Gap Widens Between Tech Richest And The Rest
A handful of cash-rich companies are consolidating power in the technology industry, using their wealth to expand into new businesses and making it harder for small and midsize competitors to break through.
Why the industry is evolving this way is rooted in balance sheets. Over the past two years, Apple Inc., Oracle Corp., Google Inc., Microsoft Corp. and six other large tech companies have generated $68.5 billion in new cash, compared with just $13.5 billion for the other 65 tech companies in the S&P 500 Index combined, according to a Wall Street Journal analysis of data provided by Capital IQ.
The rich few are funding investments at a time when many others have retrenched.

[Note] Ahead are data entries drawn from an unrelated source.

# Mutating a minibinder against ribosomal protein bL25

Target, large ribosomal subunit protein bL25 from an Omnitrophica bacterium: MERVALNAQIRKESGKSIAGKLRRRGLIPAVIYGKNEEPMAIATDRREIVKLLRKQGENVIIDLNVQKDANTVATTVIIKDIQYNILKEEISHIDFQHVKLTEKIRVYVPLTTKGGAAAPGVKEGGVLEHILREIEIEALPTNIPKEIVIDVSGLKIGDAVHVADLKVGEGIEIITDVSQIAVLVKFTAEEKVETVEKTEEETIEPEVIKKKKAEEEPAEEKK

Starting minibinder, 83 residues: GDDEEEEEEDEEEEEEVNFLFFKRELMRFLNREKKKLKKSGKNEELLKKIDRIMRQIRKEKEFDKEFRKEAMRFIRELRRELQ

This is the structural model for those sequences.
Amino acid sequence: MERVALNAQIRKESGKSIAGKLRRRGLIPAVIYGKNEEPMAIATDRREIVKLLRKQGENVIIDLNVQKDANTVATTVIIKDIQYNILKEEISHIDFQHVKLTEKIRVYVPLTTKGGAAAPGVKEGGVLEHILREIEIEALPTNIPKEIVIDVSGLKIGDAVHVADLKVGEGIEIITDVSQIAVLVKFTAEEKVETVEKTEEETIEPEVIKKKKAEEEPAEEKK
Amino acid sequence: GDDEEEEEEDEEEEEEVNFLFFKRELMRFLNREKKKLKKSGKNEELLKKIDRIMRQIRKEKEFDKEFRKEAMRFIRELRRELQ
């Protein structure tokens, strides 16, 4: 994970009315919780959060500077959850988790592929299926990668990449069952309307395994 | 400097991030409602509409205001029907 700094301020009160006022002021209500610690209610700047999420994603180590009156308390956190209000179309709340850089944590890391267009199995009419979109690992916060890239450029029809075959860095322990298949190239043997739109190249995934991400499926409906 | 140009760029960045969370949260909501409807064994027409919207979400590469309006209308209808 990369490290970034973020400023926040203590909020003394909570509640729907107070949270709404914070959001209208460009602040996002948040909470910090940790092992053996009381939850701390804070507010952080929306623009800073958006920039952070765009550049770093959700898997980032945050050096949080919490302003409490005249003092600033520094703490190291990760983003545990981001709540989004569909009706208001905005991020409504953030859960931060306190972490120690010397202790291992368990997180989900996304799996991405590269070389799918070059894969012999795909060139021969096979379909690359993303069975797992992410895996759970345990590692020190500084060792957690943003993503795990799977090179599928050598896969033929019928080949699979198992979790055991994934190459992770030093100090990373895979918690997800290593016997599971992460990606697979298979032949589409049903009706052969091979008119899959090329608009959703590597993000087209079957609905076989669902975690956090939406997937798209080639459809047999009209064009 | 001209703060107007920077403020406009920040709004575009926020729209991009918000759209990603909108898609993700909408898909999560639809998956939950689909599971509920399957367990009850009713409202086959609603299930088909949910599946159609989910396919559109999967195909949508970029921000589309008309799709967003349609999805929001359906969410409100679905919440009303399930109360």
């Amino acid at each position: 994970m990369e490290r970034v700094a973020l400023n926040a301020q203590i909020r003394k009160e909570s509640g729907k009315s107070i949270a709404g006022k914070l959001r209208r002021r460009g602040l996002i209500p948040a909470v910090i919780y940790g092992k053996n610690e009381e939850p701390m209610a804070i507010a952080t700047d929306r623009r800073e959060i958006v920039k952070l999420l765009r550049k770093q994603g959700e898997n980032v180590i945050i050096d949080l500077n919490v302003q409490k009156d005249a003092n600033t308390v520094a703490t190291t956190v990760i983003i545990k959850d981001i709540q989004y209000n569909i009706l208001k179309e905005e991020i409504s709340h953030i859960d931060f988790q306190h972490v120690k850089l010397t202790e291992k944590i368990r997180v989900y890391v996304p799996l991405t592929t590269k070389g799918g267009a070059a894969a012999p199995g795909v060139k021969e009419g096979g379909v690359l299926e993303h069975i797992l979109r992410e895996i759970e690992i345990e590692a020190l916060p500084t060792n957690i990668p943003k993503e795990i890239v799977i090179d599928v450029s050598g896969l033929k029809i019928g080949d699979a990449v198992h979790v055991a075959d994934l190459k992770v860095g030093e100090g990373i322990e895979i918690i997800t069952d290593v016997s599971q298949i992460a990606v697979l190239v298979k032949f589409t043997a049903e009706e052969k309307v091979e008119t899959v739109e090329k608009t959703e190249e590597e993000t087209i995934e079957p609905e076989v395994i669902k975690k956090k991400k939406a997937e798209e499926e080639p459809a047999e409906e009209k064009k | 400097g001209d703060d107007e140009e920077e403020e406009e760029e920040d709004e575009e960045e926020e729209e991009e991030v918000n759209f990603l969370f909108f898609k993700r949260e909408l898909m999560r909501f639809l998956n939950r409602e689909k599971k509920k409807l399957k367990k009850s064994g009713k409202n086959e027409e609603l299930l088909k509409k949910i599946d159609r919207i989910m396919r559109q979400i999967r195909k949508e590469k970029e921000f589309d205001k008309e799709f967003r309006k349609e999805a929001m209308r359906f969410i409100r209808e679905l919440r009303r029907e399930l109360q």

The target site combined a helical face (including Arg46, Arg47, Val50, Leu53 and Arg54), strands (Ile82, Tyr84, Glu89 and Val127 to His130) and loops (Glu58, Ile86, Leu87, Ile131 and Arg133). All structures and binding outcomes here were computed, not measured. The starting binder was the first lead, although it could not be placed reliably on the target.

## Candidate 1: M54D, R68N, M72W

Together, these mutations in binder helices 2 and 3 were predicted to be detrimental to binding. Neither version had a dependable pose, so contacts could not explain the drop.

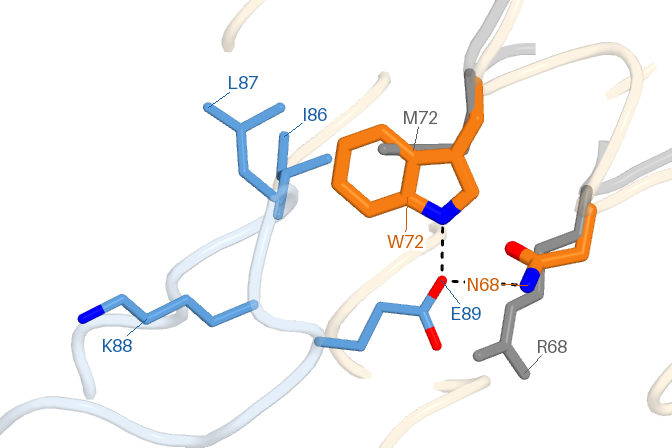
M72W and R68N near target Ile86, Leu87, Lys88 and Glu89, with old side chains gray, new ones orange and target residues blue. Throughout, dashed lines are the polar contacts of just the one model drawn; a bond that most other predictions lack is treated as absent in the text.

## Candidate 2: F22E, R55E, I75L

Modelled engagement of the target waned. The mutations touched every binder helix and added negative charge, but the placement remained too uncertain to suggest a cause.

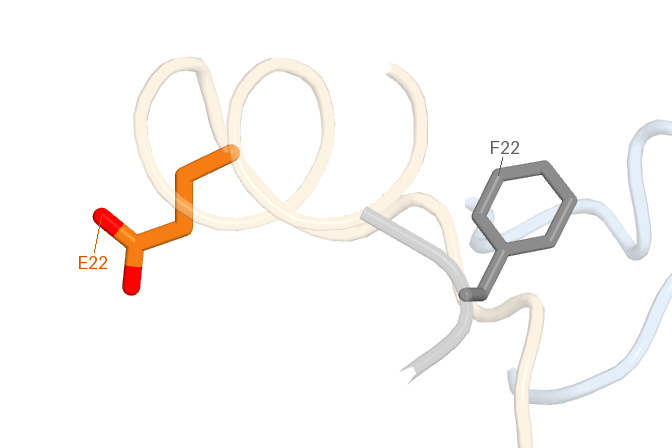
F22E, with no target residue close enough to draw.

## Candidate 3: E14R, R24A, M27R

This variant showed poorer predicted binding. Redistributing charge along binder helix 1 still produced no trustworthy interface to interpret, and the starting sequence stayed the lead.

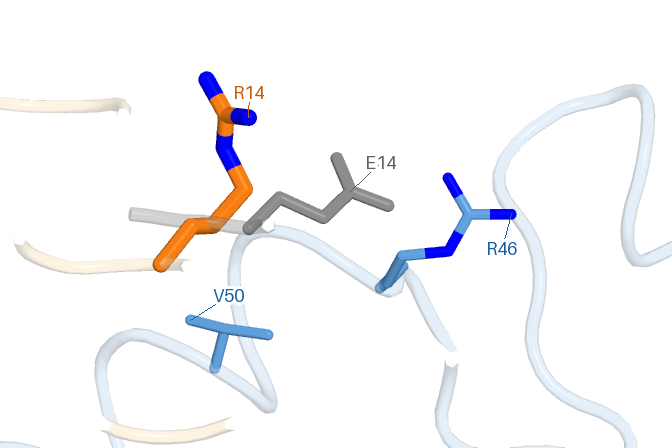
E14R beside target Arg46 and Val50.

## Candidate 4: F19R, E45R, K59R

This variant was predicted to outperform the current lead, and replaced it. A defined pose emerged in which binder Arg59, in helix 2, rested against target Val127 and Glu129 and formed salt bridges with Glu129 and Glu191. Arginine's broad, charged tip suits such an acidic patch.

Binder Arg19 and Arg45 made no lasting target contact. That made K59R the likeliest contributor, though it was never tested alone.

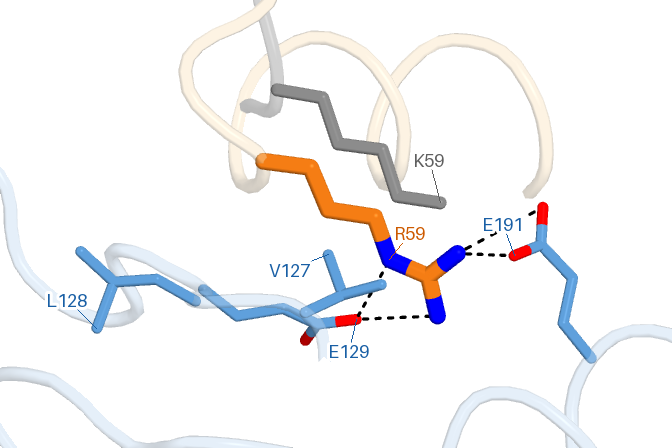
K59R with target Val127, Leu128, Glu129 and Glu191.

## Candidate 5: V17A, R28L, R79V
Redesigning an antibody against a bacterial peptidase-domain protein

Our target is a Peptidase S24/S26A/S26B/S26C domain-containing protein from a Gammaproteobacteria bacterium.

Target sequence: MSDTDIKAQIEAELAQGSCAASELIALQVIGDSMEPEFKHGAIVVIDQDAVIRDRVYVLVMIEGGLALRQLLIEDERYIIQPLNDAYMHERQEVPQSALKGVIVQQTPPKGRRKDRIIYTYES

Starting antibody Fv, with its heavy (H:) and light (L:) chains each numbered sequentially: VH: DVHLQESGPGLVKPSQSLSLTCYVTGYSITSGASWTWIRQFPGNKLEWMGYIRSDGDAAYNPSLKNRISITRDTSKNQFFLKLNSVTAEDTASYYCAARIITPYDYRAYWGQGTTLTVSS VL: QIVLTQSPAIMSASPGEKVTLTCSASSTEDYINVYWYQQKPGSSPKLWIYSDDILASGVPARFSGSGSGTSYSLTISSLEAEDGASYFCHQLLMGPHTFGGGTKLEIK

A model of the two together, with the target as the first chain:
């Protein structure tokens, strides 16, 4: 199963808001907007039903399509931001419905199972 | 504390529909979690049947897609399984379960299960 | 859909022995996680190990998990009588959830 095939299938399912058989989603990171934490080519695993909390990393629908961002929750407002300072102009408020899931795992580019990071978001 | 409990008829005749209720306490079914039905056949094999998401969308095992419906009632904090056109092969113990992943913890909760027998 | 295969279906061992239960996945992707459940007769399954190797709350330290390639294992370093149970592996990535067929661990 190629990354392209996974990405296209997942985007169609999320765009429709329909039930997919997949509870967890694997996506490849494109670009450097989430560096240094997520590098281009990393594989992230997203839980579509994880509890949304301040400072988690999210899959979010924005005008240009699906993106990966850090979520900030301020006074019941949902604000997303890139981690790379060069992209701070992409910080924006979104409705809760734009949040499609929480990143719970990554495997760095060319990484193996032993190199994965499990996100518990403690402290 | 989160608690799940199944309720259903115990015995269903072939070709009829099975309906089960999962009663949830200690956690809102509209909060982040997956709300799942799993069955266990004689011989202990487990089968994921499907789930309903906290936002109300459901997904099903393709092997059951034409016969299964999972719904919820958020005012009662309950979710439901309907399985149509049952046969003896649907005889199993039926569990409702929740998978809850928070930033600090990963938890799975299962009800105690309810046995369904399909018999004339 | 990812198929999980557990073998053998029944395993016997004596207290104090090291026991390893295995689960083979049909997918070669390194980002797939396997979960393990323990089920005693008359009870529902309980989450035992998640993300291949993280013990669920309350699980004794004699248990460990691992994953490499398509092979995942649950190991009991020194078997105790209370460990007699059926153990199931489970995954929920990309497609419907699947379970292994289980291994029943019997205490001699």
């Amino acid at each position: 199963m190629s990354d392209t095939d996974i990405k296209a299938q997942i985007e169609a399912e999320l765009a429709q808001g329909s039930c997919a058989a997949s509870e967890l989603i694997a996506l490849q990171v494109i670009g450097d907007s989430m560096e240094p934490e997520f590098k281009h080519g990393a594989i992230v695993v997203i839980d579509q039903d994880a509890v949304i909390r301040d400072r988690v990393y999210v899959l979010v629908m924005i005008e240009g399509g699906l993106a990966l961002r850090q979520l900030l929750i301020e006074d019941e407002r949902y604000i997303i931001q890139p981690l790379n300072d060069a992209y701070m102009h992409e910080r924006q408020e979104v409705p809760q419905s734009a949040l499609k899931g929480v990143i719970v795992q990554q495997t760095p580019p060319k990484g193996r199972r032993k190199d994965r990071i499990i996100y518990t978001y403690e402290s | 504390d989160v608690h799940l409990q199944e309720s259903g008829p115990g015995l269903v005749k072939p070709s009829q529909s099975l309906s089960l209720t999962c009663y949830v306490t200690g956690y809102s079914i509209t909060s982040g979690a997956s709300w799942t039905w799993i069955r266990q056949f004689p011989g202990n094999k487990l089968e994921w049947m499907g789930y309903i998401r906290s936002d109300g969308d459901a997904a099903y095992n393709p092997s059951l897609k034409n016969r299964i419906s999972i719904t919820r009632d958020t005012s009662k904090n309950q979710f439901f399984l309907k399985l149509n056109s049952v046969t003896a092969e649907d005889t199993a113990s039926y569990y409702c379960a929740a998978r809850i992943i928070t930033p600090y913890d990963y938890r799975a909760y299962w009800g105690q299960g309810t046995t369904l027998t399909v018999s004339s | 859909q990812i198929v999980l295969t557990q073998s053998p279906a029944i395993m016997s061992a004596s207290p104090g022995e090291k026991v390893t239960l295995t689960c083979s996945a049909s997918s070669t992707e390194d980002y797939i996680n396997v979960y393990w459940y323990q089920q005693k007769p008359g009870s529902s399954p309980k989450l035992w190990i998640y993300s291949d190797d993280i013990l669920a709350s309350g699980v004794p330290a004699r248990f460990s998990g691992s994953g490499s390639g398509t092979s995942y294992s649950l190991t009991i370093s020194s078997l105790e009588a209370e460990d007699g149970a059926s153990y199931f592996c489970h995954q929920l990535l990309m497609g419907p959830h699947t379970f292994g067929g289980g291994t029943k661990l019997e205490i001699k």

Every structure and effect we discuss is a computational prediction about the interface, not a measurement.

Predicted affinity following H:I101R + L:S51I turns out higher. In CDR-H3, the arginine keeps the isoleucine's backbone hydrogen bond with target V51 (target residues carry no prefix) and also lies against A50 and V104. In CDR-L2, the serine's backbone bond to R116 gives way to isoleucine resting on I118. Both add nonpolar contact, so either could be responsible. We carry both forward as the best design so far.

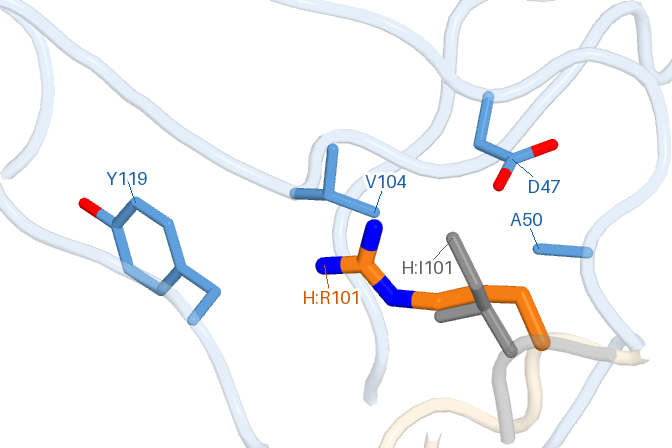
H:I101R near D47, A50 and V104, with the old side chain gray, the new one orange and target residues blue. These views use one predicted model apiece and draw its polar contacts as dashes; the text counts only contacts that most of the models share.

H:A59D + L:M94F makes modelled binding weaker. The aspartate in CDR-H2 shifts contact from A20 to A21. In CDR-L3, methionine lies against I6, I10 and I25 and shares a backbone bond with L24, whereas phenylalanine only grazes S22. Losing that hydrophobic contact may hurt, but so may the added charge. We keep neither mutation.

Over the past year, Oracle paid $7.4 billion to get into the hardware business by acquiring Sun Microsystems, and Dell Inc. bought Perot Systems to add technology services. Cisco Systems Inc. spent more than $7 billion to acquire six companies.
Frank Calderoni, Cisco's chief financial officer, says the company's balance sheet 'is a major competitive advantage for us.'
Google, meanwhile, has tapped its savings to fund moves into computer operating systems and mobile phones. Microsoft has financed its money-losing quest to take on Google in search with its cash. And Apple has used its reserves to develop the iPad and take aim at Google recently by acquiring a mobile-advertising company.
Because of their massive cash accumulation, these companies can afford to take risks that smaller companies can't at a time when the economy remains fragile. The result is a bifurcated tech landscape, says Erik Brynjolfsson, a professor at the Massachusetts Institute of Technology's Sloan School of Management.
'Cash has become king to an even greater extent than in the past because of the credit crunch,' he says. 'A company with a lot of cash is in a disproportionately strong position now than it would be in normal times.'
The repercussions from the cash discrepancy are being felt throughout the industry. Some midsize tech companies are giving up trying to compete with their larger rivals.
'I'm not going to fight' being a mid-tier company, says Enrique Salem, chief executive of security-software maker Symantec Corp., which has annual revenue of $6.1 billion and cash reserves of $2.6 billion. 'It's a losing proposition for me to try to catch up with Oracle,' which had $20.8 billion in cash at the end of November.
Others are gearing up to make their own acquisitions so as not to be left behind. For example, online-software maker Salesforce.com Inc. nearly doubled its cash reserves in January by taking on $575 million in debt that it says it will use in part for future expansion and acquisitions. Other midsize tech companies, such as Ciena Corp., have recently scooped up smaller rivals to bulk up.
The concentration of cash taking place in tech isn't happening in other sectors.
From the end of 2007 to the end of 2009, the 10 richest tech companies increased their cash levels by 48% to $210 billion. The other 65 tech companies listed in the S&P 500 upped their cash only 13% in the same period, to $118 billion.
The upshot: The gap between the two groups stood at a record. The gap would be even larger, except an accounting change caused Apple to designate about $10 billion of its holdings as long-term investments.